I suggest the distribution of IQ's may be log-linear (not log-normal). Such distributions often called a Gibbs distribution (who first applied it to the distribution of energy and built a strong foundation for thermodynamics (1878), eg Boltzmann) can be applied to like positive-definite variables that have an 'energy' connotation.

t works for me with natural remotely sensed imagery (hurricanes, sea ice, rough ocean surface, cold front occurrences), even heart beat variation BUT only above some threshold. On occasion the down (below average) side can be also log-normal (not necessarily of the same slope).

I'm looking for some data with a sample size large enough to resolve the large deviations from most probable.
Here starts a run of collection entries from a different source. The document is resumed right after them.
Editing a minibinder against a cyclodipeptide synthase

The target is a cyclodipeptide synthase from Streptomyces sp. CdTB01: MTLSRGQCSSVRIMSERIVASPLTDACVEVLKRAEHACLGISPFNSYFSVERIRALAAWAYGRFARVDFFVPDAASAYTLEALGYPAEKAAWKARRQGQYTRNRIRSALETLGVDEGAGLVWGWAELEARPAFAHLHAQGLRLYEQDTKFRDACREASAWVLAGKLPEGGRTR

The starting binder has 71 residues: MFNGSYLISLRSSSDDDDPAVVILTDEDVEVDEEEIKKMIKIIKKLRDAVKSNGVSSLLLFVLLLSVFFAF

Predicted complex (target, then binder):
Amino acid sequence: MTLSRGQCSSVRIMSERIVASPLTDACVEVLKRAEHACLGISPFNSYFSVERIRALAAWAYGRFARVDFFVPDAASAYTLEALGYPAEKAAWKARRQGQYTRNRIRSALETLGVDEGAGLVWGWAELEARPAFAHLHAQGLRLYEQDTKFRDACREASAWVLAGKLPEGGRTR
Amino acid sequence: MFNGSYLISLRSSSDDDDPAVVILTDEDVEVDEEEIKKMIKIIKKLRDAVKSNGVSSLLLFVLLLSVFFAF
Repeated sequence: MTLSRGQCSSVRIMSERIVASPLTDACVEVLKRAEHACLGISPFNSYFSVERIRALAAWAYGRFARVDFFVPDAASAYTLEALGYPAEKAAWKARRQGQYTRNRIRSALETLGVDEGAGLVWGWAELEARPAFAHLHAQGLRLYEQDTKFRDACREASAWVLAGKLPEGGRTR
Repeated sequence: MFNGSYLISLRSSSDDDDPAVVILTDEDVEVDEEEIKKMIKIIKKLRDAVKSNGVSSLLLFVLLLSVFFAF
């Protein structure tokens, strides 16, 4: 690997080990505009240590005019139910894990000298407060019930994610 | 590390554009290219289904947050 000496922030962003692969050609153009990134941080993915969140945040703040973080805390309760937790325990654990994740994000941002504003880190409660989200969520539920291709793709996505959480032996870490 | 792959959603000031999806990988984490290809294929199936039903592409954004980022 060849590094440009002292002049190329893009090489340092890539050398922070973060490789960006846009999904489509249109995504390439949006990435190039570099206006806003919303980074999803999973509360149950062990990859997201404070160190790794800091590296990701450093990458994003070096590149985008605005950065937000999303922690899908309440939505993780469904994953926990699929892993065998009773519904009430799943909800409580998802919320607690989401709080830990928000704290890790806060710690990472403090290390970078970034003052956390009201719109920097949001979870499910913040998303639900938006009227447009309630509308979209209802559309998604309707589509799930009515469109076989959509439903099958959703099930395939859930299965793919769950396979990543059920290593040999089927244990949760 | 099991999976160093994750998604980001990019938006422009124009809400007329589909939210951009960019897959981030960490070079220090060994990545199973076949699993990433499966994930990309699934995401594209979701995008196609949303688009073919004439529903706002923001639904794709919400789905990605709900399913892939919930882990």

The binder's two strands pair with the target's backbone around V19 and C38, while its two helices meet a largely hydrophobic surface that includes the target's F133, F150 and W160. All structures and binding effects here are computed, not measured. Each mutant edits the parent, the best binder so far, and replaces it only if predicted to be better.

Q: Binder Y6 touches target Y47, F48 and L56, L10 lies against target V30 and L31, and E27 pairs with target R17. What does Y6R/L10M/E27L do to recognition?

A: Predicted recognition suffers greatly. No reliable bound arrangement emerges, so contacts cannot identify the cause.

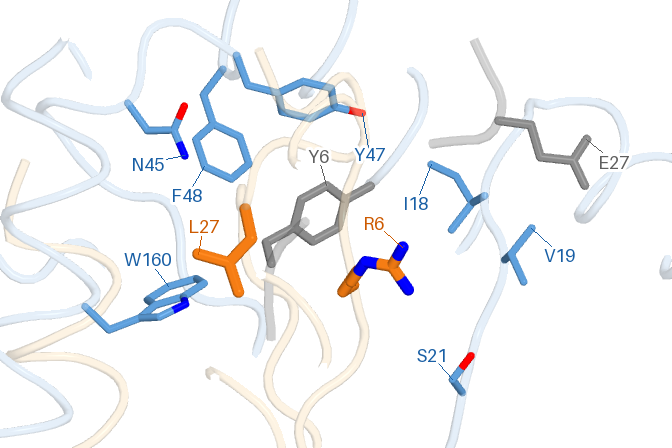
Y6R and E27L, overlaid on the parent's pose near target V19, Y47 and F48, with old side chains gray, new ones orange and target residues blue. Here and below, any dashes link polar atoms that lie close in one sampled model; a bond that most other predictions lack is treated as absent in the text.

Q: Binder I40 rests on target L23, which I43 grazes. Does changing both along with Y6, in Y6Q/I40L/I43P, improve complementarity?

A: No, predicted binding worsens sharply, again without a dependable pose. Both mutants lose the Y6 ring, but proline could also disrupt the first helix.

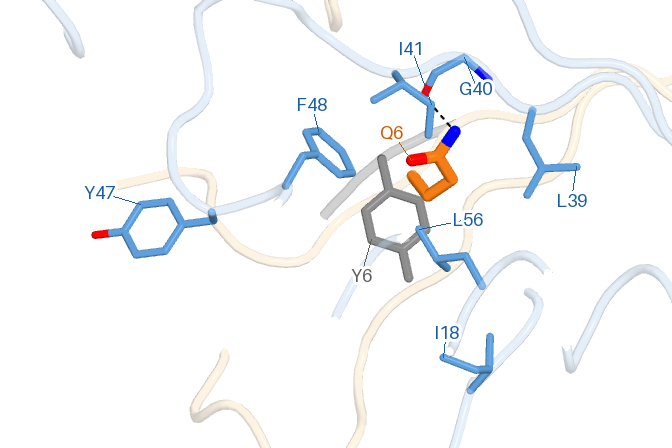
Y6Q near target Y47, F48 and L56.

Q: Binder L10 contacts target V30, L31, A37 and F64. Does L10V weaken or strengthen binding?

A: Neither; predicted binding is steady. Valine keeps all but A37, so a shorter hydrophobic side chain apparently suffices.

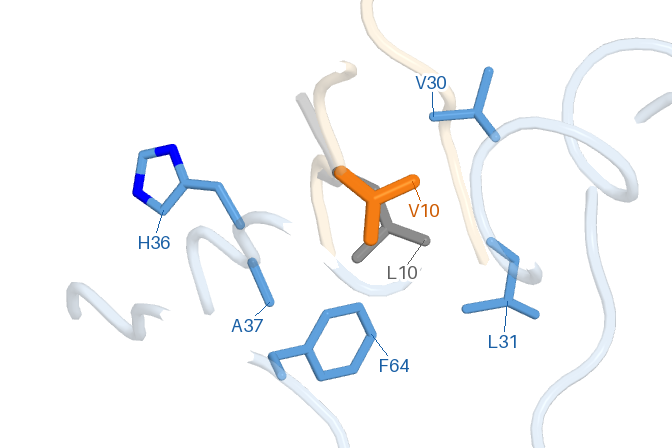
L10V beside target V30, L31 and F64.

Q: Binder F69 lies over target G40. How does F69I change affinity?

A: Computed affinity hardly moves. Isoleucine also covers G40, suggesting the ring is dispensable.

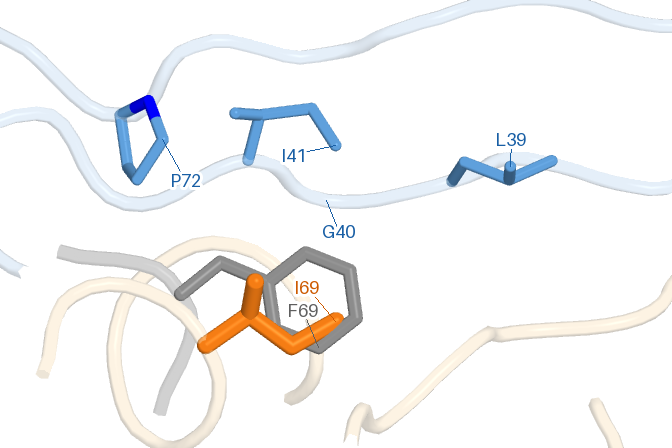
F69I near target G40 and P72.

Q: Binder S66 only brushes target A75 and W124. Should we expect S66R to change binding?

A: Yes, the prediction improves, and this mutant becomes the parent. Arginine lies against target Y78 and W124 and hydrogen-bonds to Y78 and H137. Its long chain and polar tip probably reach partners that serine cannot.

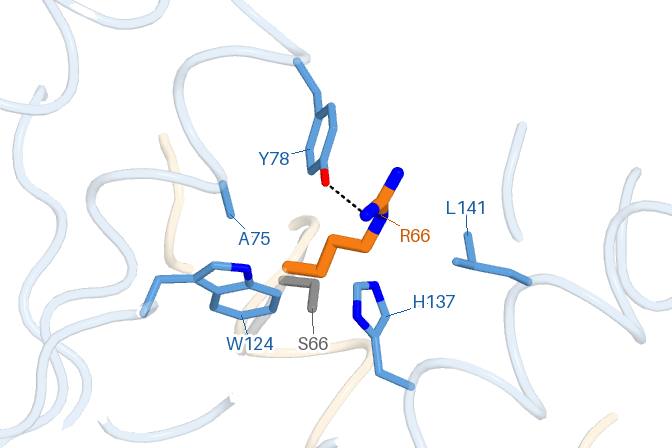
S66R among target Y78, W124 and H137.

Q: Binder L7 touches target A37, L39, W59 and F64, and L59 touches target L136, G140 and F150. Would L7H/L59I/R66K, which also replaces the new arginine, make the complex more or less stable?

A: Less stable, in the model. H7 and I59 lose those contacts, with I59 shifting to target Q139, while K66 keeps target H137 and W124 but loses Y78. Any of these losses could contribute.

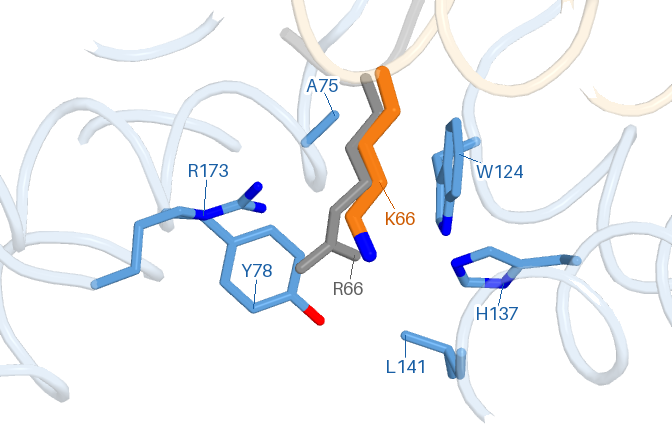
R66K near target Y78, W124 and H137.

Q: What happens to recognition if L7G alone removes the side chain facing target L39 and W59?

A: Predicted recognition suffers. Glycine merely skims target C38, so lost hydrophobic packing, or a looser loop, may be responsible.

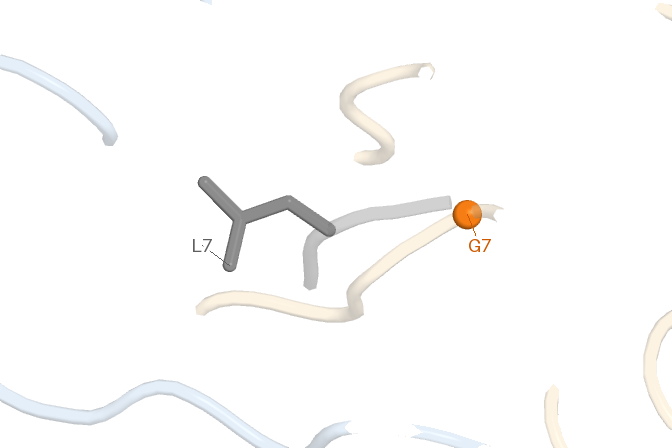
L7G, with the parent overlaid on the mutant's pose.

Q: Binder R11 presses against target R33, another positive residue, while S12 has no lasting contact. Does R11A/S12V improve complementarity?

If anyone has a good suggestion in that regard, please pass it along.

If it turned out to be the case, and IQ's had a log-linear distribution, I would suggest that the IQ variable is acting as an 'energy'. If so I would ascribe the 'energy' to a person's ability to concentrate/focus (as in the colloquial phrase 'brain energy' which would involve the reduction in confusion/entropy associated with tasks.